## Records from a dataset
━━━━━━━━━━
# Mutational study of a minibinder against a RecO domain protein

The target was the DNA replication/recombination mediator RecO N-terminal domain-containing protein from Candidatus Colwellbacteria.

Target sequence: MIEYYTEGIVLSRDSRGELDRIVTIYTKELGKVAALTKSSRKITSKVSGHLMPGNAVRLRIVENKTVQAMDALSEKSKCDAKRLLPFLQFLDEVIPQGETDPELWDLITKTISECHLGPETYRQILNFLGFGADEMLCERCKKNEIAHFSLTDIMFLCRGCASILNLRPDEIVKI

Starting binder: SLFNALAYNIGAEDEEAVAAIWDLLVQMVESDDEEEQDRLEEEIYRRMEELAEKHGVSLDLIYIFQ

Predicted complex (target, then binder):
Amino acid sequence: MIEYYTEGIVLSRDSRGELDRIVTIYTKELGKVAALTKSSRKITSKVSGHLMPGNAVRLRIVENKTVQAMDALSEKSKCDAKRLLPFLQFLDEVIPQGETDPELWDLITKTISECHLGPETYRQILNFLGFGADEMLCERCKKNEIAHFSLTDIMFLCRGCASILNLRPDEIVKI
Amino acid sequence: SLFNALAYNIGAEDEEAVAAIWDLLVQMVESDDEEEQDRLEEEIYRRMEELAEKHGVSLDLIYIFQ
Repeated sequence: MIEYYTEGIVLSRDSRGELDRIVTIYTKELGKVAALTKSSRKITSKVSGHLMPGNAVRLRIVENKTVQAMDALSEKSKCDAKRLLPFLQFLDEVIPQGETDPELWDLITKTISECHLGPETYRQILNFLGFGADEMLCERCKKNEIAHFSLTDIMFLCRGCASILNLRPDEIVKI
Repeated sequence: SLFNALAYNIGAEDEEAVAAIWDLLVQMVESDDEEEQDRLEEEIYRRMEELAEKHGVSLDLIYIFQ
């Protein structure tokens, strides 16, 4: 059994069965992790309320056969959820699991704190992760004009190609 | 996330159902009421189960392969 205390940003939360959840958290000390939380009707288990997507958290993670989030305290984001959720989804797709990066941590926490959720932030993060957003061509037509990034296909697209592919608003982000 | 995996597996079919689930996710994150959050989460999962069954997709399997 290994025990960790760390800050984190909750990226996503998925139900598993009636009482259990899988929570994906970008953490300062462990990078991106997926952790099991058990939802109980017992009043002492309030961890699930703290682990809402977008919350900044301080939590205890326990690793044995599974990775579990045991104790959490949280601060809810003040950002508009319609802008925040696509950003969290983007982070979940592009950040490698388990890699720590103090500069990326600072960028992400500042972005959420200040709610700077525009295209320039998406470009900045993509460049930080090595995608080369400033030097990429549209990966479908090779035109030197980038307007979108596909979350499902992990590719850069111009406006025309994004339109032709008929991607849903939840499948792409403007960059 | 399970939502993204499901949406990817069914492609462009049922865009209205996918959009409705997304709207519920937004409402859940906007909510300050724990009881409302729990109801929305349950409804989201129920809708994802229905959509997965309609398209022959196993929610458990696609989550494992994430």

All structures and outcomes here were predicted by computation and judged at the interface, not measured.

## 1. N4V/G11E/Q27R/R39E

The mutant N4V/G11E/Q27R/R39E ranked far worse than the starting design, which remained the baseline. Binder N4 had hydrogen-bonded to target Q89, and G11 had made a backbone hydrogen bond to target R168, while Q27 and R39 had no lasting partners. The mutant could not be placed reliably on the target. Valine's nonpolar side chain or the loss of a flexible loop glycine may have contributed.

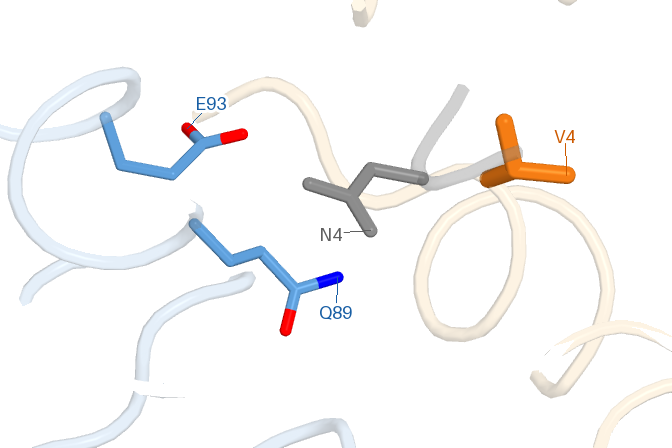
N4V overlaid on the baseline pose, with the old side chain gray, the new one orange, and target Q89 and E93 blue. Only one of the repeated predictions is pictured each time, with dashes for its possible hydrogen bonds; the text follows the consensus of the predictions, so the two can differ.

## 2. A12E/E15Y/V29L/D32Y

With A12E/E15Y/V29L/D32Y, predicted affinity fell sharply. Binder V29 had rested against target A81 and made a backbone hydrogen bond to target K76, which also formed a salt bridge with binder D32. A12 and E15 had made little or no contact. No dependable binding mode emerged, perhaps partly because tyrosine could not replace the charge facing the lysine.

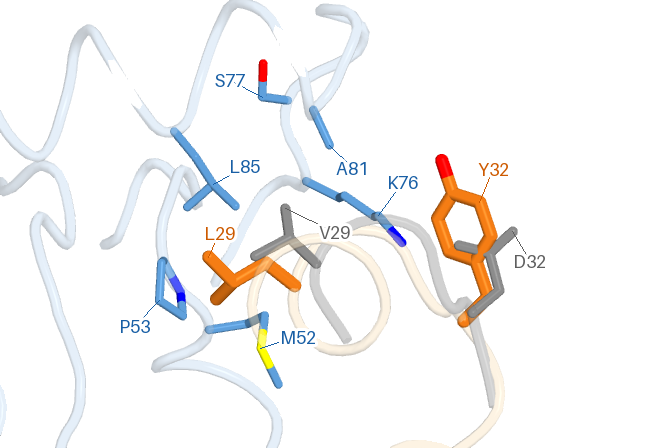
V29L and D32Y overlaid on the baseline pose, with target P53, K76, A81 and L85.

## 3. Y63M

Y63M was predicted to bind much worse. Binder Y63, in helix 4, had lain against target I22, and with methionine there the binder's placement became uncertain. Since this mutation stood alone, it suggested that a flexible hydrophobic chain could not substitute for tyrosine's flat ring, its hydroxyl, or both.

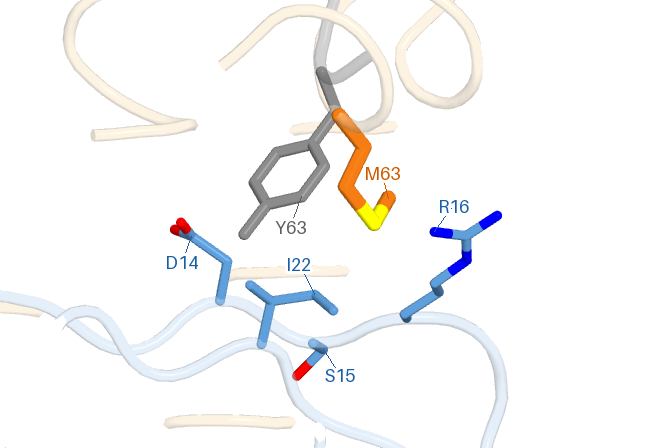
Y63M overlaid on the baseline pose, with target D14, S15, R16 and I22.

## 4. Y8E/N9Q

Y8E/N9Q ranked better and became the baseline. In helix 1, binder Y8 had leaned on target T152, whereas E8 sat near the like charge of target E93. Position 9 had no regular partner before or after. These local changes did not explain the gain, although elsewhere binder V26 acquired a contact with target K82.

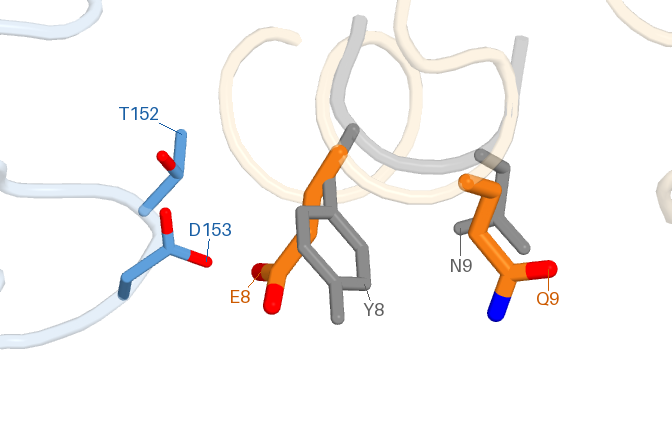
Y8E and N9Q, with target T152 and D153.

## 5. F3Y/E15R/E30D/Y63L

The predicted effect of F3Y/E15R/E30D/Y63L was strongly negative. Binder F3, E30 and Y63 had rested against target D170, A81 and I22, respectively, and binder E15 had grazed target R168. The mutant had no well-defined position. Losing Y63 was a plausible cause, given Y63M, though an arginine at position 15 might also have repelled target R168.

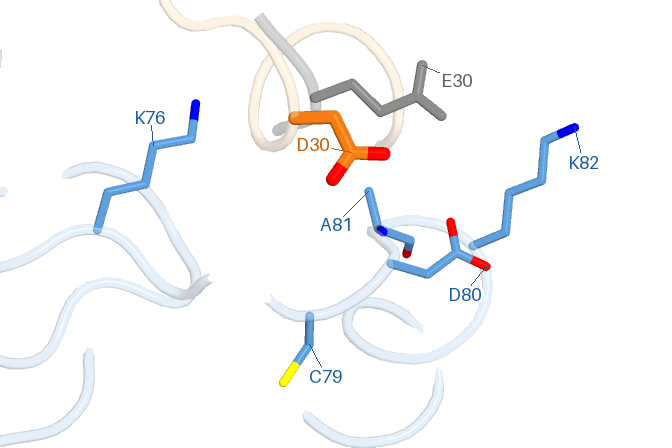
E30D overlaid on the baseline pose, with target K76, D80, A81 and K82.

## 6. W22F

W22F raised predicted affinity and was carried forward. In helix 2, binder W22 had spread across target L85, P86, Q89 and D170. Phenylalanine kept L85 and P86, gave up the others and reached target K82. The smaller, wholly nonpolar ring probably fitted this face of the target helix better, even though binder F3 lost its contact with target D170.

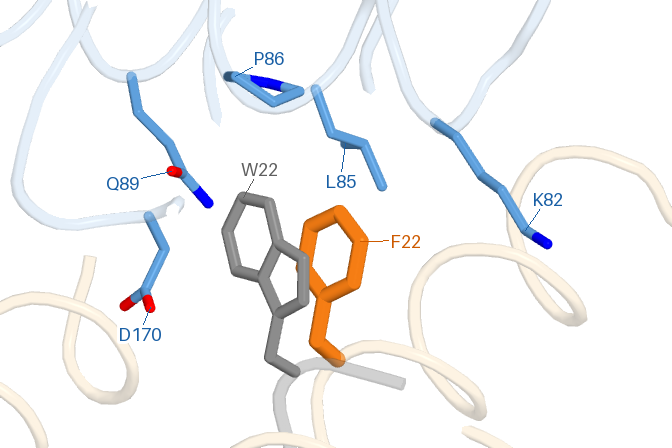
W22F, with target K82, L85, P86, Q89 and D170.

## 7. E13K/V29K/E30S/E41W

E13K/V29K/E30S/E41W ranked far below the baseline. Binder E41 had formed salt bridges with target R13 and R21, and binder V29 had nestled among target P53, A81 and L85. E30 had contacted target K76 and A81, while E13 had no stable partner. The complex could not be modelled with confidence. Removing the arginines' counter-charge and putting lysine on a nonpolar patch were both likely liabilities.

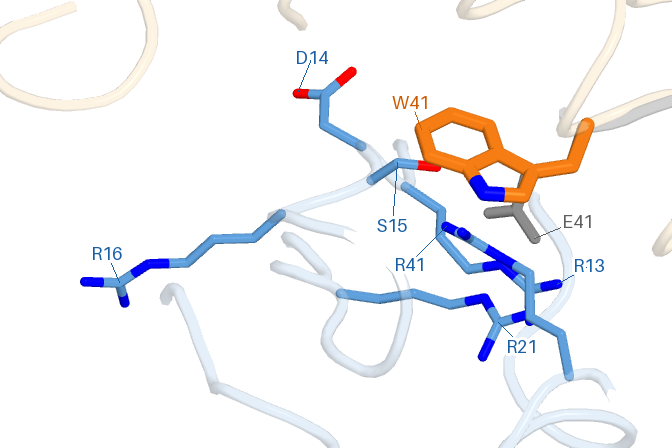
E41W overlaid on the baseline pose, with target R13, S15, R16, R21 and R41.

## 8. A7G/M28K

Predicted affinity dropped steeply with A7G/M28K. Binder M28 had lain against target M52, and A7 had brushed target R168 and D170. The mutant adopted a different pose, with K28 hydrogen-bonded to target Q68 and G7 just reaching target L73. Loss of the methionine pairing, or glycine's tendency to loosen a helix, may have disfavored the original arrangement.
━━━━━━━━━━
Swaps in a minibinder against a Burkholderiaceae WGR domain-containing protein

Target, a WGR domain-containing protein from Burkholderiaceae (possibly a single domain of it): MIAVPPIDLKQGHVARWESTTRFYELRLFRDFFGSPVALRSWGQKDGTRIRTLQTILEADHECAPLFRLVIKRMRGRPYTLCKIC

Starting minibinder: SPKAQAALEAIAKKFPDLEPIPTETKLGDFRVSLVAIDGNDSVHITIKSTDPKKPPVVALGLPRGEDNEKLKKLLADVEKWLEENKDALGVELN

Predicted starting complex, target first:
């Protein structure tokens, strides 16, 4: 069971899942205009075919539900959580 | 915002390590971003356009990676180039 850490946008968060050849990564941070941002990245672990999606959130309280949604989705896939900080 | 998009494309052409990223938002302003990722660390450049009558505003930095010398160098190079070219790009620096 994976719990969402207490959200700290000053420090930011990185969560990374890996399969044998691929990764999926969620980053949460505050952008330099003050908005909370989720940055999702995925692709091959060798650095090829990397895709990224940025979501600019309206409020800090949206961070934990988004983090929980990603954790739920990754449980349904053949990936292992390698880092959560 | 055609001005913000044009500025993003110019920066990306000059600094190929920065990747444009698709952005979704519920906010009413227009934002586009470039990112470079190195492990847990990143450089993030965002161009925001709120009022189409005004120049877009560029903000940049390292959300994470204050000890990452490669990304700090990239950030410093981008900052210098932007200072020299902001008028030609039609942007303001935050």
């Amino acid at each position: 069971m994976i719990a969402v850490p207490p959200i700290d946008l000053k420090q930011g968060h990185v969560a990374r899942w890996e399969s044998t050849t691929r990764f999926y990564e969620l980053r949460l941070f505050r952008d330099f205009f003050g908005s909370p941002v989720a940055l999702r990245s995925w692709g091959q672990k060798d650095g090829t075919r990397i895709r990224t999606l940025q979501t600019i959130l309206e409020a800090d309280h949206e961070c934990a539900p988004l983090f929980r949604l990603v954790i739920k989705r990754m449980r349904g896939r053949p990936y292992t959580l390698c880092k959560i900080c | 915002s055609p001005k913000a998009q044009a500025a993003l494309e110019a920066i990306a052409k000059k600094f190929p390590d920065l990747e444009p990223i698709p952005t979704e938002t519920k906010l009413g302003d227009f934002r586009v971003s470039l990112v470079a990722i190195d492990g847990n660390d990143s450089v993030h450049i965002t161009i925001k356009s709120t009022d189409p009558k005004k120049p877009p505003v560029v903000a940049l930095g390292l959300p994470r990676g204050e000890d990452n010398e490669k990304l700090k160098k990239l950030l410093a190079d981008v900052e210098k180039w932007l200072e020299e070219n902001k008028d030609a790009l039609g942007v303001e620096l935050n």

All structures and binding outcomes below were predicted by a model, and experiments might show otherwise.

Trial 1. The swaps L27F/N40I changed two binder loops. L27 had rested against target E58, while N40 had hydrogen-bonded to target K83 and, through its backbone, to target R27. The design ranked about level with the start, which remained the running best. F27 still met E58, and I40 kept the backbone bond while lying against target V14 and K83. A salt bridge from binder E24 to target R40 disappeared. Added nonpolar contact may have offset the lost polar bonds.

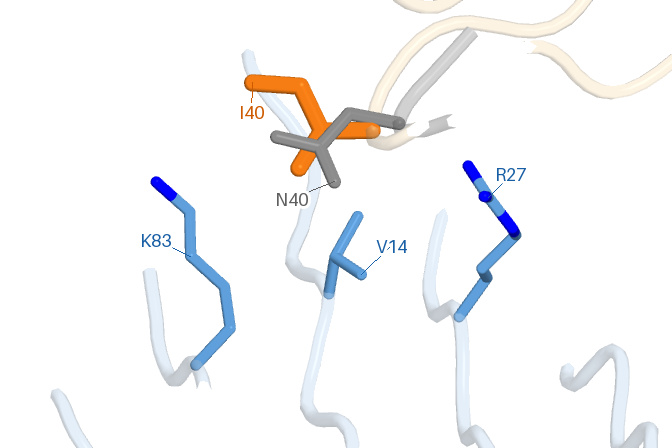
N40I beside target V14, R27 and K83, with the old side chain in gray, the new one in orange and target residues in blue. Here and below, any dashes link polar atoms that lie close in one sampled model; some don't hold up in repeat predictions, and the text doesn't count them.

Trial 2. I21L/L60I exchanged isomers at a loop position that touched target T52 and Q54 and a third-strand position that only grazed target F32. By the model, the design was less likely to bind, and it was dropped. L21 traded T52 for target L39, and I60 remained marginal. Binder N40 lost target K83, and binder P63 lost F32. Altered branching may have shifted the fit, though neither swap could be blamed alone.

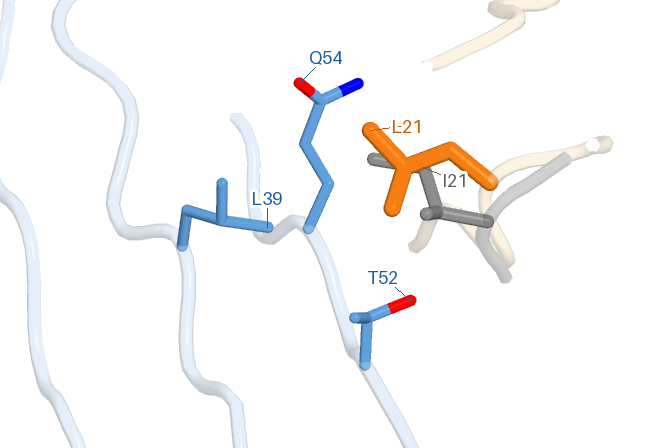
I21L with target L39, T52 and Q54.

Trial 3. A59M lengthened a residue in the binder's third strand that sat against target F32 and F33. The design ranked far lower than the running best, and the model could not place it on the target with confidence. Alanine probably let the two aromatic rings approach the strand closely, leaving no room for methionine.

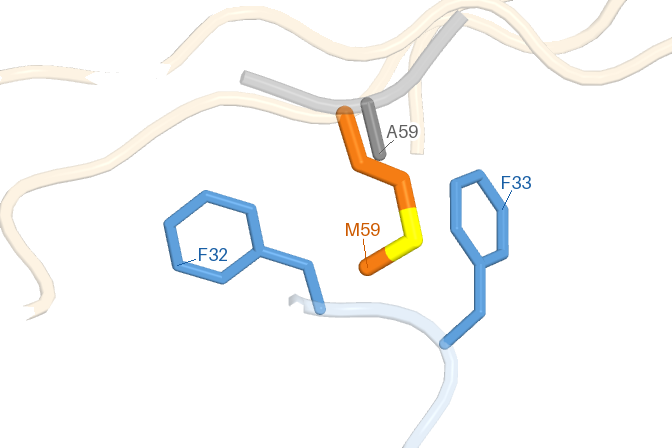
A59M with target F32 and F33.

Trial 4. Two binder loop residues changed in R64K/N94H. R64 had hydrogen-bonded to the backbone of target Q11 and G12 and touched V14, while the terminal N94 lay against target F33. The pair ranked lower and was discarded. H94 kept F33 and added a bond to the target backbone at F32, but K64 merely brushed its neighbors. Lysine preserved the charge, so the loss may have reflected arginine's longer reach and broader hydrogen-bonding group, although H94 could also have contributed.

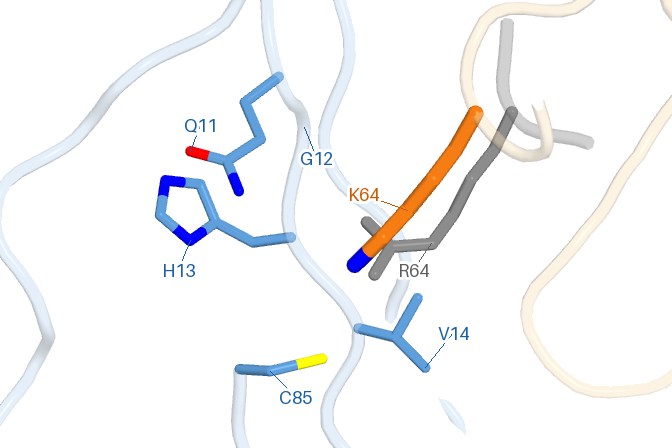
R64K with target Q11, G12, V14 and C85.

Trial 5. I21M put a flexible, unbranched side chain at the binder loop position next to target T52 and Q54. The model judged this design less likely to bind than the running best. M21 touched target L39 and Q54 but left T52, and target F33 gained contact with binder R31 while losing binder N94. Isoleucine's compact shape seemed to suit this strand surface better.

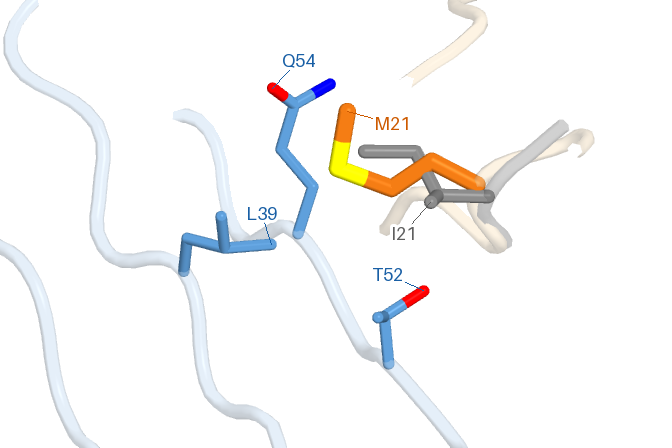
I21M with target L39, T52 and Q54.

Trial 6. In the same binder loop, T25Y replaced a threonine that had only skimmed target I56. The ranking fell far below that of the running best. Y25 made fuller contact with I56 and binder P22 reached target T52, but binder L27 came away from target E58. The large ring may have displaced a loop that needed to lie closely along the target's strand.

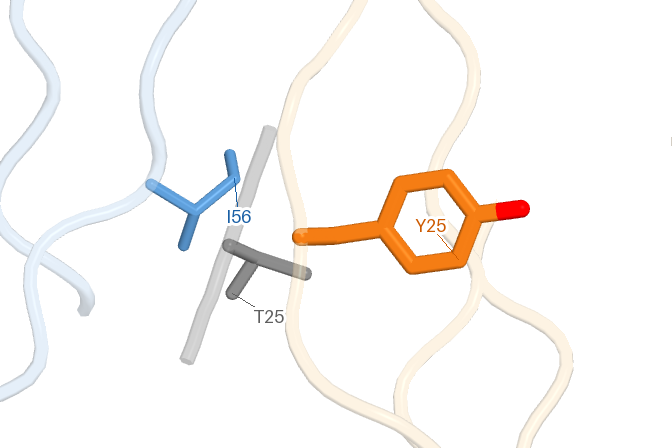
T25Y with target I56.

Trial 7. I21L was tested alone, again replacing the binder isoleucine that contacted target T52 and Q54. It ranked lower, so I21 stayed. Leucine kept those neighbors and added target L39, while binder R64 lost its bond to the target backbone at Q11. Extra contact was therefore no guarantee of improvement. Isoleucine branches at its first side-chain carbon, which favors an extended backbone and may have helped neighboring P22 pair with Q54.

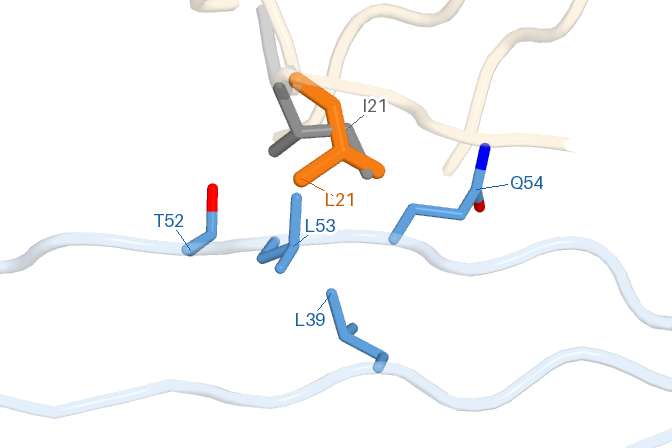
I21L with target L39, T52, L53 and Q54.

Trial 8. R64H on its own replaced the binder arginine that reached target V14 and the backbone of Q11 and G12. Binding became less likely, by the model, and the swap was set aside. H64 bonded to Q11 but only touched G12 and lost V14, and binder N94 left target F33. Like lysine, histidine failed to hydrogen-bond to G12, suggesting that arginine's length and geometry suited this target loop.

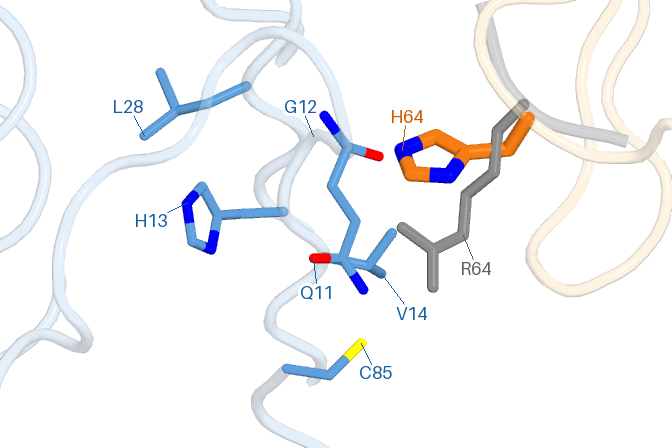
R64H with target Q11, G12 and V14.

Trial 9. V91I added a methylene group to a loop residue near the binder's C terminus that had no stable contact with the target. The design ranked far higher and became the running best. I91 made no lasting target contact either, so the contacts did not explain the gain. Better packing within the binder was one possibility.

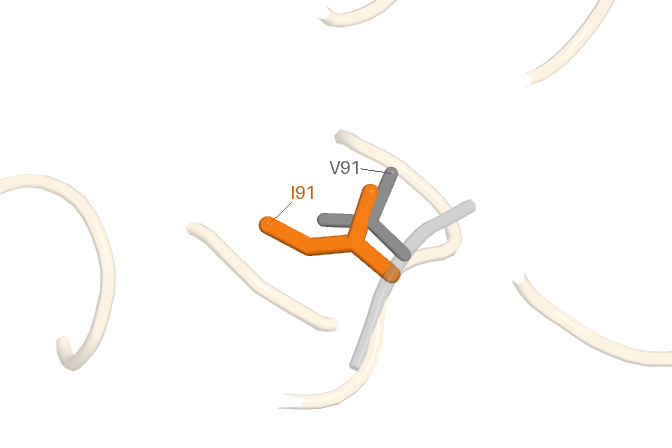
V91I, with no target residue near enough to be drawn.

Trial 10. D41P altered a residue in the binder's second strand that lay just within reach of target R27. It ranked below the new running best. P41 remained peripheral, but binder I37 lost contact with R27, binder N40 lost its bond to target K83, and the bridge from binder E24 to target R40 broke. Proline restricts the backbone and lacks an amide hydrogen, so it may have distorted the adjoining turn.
━━━━━━━━━━
## Task goal
From the data above, return exactly the lines from the one with "Y63M overlaid on" up to and including the one with "Y8E and N9Q, with target T152 and D153.". Pictures do not go in the copy.

## Written solution
Y63M overlaid on the baseline pose, with target D14, S15, R16 and I22.

## 4. Y8E/N9Q

Y8E/N9Q ranked better and became the baseline. In helix 1, binder Y8 had leaned on target T152, whereas E8 sat near the like charge of target E93. Position 9 had no regular partner before or after. These local changes did not explain the gain, although elsewhere binder V26 acquired a contact with target K82.

Y8E and N9Q, with target T152 and D153.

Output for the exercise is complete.